● EXERCISE BRIEF: From the line containing "A61Y and E62Q" through the last line, print the records exactly and nothing else.

Records from a data source

────────────────────

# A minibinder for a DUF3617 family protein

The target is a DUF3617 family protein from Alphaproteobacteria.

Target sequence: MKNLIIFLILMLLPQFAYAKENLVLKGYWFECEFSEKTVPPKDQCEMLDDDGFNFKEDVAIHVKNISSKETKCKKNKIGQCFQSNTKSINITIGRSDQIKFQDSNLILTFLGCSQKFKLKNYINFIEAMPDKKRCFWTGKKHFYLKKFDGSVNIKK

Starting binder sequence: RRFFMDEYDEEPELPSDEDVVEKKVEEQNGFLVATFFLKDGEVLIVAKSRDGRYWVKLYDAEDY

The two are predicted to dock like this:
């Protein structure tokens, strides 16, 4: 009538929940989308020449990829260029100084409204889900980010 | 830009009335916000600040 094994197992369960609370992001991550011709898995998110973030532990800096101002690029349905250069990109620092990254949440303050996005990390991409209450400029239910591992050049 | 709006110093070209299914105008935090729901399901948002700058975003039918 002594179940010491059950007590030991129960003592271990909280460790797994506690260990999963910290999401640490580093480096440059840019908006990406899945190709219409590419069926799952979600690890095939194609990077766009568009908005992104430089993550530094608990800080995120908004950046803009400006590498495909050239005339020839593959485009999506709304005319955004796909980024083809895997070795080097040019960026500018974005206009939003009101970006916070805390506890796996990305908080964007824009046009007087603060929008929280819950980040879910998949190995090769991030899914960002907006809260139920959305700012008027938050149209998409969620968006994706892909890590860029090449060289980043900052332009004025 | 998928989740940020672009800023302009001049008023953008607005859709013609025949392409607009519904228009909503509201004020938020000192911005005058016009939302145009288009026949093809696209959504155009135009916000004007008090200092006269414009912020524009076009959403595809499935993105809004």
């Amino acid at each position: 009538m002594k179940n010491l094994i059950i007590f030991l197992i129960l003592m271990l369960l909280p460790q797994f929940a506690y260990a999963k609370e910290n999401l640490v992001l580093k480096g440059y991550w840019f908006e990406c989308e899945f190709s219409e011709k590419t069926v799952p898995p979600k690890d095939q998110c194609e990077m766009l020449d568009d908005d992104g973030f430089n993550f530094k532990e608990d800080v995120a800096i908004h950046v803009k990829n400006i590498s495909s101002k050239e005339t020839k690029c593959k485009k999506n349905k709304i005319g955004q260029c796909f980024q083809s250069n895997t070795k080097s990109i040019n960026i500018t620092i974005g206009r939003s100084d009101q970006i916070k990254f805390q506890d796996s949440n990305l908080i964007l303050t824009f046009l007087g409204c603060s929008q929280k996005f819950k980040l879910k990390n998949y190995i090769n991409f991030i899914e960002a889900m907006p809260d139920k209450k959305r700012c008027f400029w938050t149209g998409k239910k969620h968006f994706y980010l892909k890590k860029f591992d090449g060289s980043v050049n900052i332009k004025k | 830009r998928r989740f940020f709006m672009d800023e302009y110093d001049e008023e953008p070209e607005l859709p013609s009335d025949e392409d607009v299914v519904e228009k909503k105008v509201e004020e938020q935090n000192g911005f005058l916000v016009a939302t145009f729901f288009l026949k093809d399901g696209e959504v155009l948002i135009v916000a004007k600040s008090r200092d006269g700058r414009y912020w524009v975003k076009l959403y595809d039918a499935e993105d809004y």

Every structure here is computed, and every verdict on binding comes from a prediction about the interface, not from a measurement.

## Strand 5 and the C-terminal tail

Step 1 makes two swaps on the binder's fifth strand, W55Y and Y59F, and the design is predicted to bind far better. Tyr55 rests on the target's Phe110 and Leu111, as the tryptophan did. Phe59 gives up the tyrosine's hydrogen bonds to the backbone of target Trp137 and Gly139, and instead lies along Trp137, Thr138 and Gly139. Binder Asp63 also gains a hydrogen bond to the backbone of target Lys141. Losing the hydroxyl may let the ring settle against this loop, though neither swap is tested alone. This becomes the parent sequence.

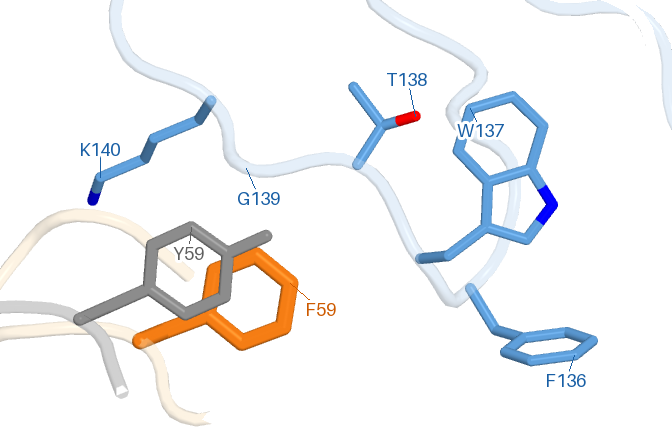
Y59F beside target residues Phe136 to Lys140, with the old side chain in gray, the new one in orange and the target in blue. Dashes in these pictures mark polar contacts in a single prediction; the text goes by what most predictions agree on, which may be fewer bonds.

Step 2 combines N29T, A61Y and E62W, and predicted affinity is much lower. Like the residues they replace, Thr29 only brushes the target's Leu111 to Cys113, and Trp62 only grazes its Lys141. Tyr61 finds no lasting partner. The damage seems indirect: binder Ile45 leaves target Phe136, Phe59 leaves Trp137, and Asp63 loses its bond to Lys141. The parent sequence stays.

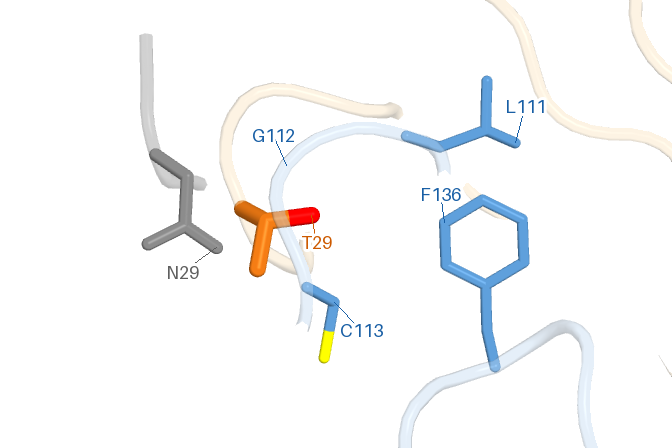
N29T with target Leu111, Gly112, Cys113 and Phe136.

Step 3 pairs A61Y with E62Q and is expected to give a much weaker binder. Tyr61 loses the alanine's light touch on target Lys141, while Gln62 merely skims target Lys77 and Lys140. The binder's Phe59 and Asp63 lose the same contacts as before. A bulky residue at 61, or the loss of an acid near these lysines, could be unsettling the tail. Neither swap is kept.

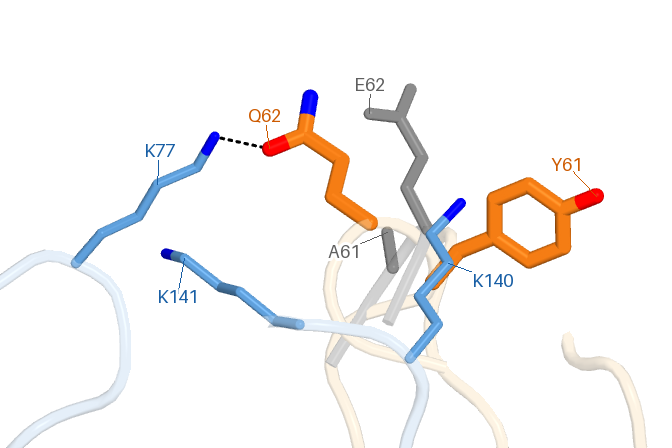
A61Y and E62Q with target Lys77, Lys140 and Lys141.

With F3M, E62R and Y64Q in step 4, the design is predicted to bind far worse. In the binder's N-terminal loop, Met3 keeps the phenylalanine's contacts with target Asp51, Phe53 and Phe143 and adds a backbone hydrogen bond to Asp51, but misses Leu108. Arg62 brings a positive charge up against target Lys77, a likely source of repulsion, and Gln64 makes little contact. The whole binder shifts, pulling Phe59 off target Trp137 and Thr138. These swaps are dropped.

────────────────────

● TASK ANSWER:
A61Y and E62Q with target Lys77, Lys140 and Lys141.

With F3M, E62R and Y64Q in step 4, the design is predicted to bind far worse. In the binder's N-terminal loop, Met3 keeps the phenylalanine's contacts with target Asp51, Phe53 and Phe143 and adds a backbone hydrogen bond to Asp51, but misses Leu108. Arg62 brings a positive charge up against target Lys77, a likely source of repulsion, and Gln64 makes little contact. The whole binder shifts, pulling Phe59 off target Trp137 and Thr138. These swaps are dropped.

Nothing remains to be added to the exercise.